One option for collecting these data would be to invite someone you trust, a colleague or coworker, to come and observe your classroom. While you would know the purpose of the visit and would probably act a little unnaturally with someone watching your every move, most people revert back to form after just a few minutes of observation. The observer, sitting unobtrusively in the back of the room somewhere, could take simple notes on statements and create a tally chart, scripting the exact wording if time and circumstances allow.
For those of you that don’t have the luxury of inviting someone to come in and observe your classroom, or if your students would act so differently in the presence of another adult that the data would be skewed, a digital option remains. Place a tablet or even your smartphone in an indiscreet place, perhaps on top of a filing cabinet, and hit record. Though the sound quality might not be ideal, this serves as a simple solution to the problems that arise from an in-person observation.
While there is no set standard for the ideal ratio between positive and neutral/negative interactions, the former should largely outweigh the latter. If the ratio drops below 4:1 (positive:neutral/negative), then the classroom could most likely be described as one with a cold or even negative atmosphere.
Practice
Presuming positive intent would be a significant change for many educators. Like any new skill, it will take time, persistence, and grace. You will mess up and you will lose your cool. Perfection is not realistic so go ahead and forget about that.
Take a moment to think about your most troubled student. It can be a current student or one that is seared into your memory. Think about some of that student’s most heinous actions and narrate them using positive intent. What was the child thinking or doing that caused the behavior? Here’s an example.
Daniel is in one of his moods. He runs in from the hallway, shoves past two students also walking in, and jumps onto the bean bag in the library center.
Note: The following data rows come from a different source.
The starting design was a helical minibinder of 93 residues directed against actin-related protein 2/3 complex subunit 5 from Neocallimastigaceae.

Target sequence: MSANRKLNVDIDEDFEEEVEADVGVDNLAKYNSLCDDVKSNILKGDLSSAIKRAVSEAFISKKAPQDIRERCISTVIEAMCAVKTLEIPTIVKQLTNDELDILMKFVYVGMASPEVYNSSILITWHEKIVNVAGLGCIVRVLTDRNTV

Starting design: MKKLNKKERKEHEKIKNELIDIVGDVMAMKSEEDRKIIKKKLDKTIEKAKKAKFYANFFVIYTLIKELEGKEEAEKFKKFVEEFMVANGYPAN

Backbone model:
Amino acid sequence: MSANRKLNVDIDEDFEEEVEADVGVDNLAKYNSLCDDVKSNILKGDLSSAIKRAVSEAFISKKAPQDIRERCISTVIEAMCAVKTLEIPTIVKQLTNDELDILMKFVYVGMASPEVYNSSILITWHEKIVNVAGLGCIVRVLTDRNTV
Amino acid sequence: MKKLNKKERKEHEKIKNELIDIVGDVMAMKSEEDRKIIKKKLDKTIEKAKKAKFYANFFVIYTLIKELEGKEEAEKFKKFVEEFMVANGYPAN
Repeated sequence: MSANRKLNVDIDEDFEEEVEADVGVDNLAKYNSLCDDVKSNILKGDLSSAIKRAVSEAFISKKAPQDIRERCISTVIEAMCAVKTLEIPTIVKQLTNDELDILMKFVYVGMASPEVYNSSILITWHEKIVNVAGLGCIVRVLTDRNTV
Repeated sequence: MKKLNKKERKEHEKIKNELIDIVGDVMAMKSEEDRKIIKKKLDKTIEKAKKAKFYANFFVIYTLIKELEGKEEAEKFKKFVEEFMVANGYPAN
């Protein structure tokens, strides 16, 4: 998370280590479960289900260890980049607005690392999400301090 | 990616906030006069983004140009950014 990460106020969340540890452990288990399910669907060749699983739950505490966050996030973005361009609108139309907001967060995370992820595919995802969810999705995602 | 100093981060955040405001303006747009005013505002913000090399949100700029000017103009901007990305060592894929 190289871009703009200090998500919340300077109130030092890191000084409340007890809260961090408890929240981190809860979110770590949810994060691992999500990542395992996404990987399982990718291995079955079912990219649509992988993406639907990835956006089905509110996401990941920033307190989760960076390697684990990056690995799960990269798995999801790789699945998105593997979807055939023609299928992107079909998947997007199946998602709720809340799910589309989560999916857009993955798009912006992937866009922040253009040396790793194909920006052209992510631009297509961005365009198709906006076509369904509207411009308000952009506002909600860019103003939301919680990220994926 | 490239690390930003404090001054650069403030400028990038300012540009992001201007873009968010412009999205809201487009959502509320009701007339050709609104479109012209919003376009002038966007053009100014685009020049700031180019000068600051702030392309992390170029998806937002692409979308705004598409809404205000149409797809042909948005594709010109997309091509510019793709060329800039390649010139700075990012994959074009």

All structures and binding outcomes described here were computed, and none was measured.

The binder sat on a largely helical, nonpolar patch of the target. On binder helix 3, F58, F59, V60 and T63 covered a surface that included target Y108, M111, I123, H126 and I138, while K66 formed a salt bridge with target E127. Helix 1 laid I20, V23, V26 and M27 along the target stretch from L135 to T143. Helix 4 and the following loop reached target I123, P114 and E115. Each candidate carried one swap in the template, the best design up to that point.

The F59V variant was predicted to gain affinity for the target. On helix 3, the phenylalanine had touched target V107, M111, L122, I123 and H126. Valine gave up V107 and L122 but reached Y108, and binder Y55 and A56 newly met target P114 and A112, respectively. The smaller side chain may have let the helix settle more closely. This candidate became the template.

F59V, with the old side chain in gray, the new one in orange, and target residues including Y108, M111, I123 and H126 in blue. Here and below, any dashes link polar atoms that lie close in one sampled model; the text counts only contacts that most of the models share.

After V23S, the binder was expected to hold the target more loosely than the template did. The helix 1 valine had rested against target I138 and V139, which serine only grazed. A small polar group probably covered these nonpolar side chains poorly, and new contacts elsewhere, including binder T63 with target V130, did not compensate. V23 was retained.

The book balancing on the bean bag flies across the room, smacking Desiree in the face and causing her to instantly tear up. Drew, sitting next to Desiree, thinks that the whole thing is hilarious and laughs harder once he sees that Desiree is crying!
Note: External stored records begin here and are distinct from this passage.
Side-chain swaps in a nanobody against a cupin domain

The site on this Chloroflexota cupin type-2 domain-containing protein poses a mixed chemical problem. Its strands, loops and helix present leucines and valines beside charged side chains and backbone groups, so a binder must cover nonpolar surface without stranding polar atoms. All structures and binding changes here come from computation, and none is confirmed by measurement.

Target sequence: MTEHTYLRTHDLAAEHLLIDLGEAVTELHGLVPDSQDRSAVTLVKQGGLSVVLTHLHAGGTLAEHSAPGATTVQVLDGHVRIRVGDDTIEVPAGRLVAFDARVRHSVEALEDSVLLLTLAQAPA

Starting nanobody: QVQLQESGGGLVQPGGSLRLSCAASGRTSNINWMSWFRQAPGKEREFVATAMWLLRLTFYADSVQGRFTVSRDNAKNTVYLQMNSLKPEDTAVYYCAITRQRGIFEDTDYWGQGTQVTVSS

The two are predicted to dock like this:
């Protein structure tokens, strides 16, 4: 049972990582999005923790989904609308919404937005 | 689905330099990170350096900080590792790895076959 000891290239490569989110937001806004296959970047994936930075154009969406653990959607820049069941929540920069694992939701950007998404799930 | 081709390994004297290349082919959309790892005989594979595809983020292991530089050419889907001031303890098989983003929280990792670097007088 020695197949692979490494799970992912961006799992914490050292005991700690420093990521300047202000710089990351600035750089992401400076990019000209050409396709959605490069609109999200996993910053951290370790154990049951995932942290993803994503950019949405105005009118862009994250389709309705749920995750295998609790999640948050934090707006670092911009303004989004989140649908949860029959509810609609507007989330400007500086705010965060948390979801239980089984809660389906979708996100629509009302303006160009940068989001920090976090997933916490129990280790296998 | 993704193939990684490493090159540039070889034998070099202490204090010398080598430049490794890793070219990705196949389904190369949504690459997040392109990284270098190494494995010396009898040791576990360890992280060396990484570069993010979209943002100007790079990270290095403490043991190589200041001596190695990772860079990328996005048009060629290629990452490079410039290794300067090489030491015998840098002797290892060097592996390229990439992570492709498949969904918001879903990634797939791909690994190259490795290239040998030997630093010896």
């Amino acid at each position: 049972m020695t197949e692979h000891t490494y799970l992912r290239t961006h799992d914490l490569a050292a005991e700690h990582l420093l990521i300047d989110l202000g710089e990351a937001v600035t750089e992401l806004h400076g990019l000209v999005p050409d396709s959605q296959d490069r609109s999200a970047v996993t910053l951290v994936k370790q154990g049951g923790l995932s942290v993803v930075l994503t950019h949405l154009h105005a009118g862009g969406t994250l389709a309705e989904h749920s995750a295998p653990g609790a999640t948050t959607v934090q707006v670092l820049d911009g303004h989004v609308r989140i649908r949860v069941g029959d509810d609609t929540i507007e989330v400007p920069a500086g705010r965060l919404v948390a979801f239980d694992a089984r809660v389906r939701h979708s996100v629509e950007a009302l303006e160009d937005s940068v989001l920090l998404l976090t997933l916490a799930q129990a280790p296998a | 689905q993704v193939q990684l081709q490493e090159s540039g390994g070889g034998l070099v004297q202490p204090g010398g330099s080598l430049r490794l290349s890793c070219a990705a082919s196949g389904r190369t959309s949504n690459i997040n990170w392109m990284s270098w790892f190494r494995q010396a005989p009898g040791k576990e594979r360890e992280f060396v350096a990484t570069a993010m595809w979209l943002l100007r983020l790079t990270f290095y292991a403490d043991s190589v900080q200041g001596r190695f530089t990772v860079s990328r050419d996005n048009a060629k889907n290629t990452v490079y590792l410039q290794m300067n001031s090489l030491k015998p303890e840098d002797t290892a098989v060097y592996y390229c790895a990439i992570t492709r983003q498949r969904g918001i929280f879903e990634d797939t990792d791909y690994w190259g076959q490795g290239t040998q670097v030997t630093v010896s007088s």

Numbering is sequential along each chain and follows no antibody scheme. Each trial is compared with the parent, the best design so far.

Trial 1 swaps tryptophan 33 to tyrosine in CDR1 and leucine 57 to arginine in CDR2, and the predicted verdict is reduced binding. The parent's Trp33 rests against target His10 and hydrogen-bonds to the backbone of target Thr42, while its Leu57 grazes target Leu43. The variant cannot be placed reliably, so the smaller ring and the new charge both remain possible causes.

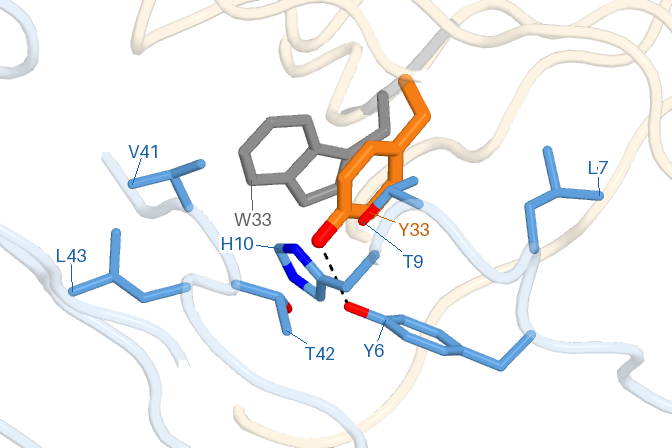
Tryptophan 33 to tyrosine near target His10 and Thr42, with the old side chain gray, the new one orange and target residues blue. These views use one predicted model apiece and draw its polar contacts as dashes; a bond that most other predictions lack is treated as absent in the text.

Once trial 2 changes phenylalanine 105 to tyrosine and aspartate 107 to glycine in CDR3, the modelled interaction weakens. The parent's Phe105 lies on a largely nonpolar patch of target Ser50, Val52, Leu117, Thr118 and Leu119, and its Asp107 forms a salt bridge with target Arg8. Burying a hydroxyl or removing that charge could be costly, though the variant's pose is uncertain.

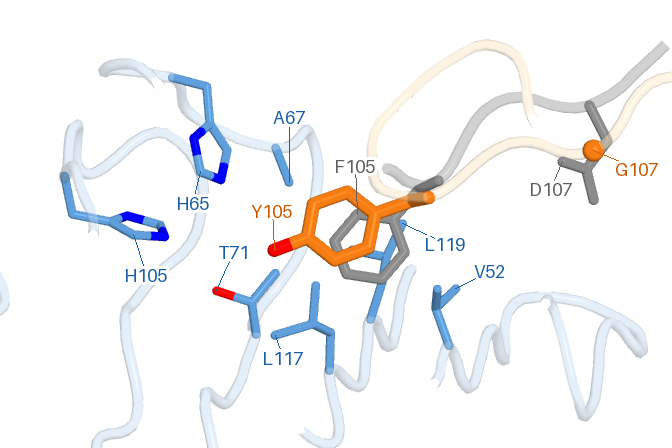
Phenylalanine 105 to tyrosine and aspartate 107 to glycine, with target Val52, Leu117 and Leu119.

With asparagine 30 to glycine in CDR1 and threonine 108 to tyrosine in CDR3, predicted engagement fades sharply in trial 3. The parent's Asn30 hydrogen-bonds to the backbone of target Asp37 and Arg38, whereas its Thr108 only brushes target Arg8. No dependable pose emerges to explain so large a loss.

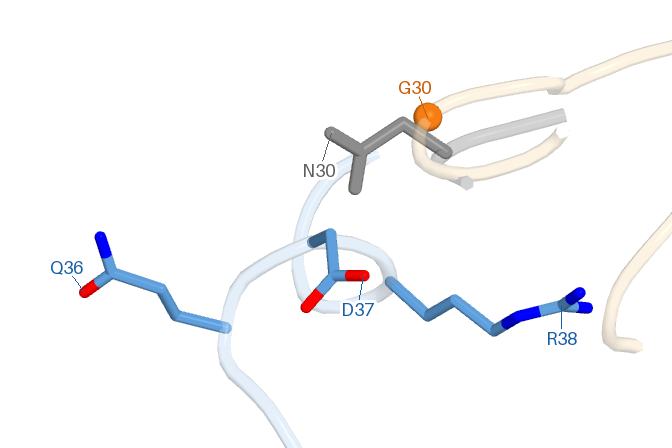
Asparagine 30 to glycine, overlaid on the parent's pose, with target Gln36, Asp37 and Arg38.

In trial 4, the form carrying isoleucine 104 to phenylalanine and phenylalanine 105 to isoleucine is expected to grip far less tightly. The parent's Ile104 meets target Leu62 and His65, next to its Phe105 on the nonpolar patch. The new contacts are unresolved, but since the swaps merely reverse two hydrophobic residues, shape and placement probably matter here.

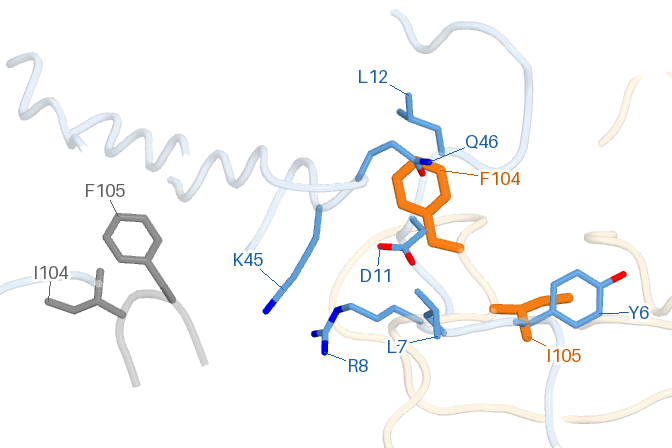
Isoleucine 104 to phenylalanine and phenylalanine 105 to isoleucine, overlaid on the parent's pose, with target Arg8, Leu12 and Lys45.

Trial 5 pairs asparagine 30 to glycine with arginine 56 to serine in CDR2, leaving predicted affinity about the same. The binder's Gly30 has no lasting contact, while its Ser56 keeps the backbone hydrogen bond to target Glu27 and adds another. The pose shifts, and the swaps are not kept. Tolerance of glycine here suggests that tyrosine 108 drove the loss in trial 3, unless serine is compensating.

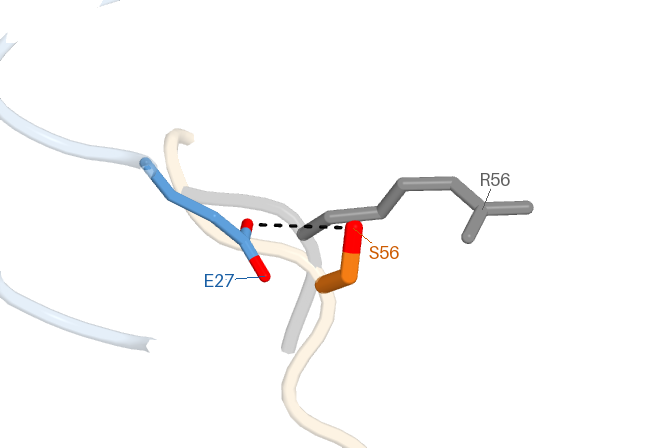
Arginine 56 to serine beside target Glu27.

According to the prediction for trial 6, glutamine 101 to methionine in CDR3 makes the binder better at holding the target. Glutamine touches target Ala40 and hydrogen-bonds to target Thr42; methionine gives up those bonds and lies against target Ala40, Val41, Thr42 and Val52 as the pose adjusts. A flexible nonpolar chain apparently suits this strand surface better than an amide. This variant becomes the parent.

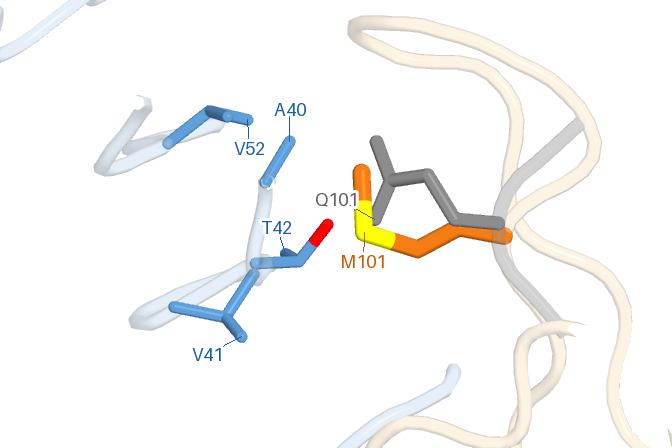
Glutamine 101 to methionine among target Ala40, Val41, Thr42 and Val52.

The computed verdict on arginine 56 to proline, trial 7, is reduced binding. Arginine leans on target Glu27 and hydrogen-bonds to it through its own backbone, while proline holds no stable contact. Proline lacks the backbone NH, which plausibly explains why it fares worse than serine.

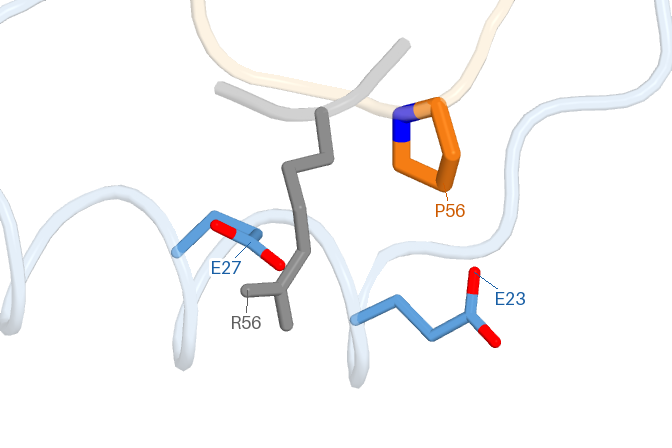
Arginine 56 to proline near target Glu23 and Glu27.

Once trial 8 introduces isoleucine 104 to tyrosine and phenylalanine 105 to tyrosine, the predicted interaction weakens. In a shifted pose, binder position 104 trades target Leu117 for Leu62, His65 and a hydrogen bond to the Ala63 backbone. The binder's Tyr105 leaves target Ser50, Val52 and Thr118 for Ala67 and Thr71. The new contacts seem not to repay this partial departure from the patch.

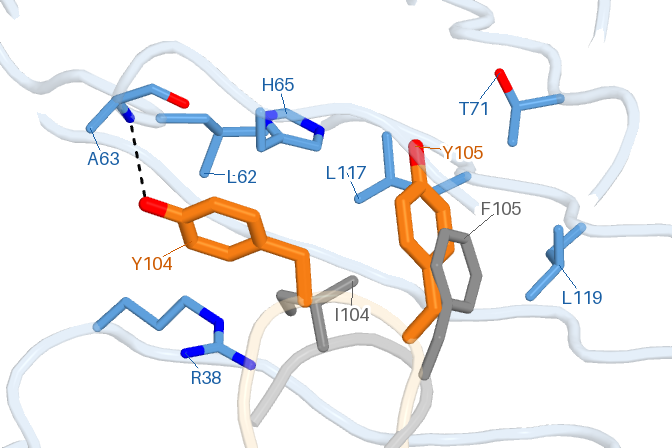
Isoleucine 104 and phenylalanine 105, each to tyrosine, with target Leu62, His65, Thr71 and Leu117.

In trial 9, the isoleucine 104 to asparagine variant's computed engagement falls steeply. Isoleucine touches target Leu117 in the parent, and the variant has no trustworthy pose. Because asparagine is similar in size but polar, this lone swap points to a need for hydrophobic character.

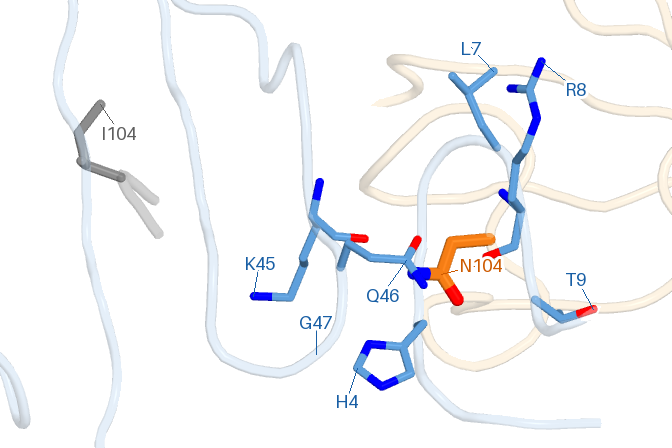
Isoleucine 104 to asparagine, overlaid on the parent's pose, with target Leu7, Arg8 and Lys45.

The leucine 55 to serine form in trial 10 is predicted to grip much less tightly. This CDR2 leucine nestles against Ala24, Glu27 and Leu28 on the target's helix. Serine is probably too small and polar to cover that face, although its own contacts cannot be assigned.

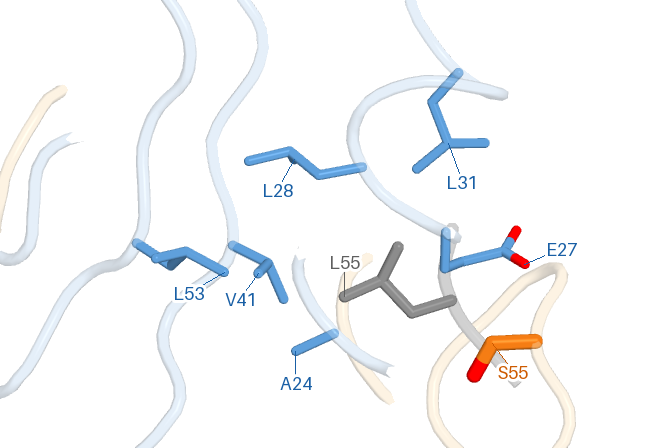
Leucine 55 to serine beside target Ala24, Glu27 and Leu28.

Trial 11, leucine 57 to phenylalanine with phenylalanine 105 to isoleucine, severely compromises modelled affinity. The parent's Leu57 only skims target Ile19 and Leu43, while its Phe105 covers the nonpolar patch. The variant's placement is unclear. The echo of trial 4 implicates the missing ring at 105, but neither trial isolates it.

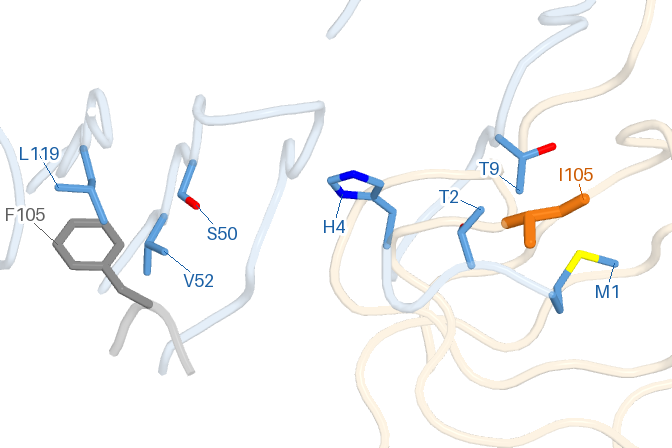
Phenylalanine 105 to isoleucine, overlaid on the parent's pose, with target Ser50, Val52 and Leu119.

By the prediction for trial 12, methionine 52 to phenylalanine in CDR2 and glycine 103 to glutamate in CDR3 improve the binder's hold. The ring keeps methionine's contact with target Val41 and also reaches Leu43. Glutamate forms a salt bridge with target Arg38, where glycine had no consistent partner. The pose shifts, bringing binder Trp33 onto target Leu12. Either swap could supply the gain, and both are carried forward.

It would be easy to assign negative intent to Daniel. But perhaps he was just excited. Coming in from recess, he typically has a hard time settling down to silent reading time. He’s still full of energy and he usually roams throughout the room for several minutes before finding a seat. Today, his group was going to be able to read in the library center. Maybe he wanted to claim the bean bag for himself. While his actions still need to be addressed, they can be discussed from a different frame of mind when viewed through positive intent.
In the scenario above, Daniel would have probably been willing to practice walking into the classroom and even apologizing to Desiree if the teacher recognized his eagerness and gave him an opportunity to try again. If fussed at, however, he would have gotten defensive and a negative spiral would have begun yet again.
Try it out yourself. Recollect a recent experience and revisit it through a positive lens. How would that assumption have changed your interactions? Could the subsequent power struggle have been minimized or even avoided if you had approached it differently?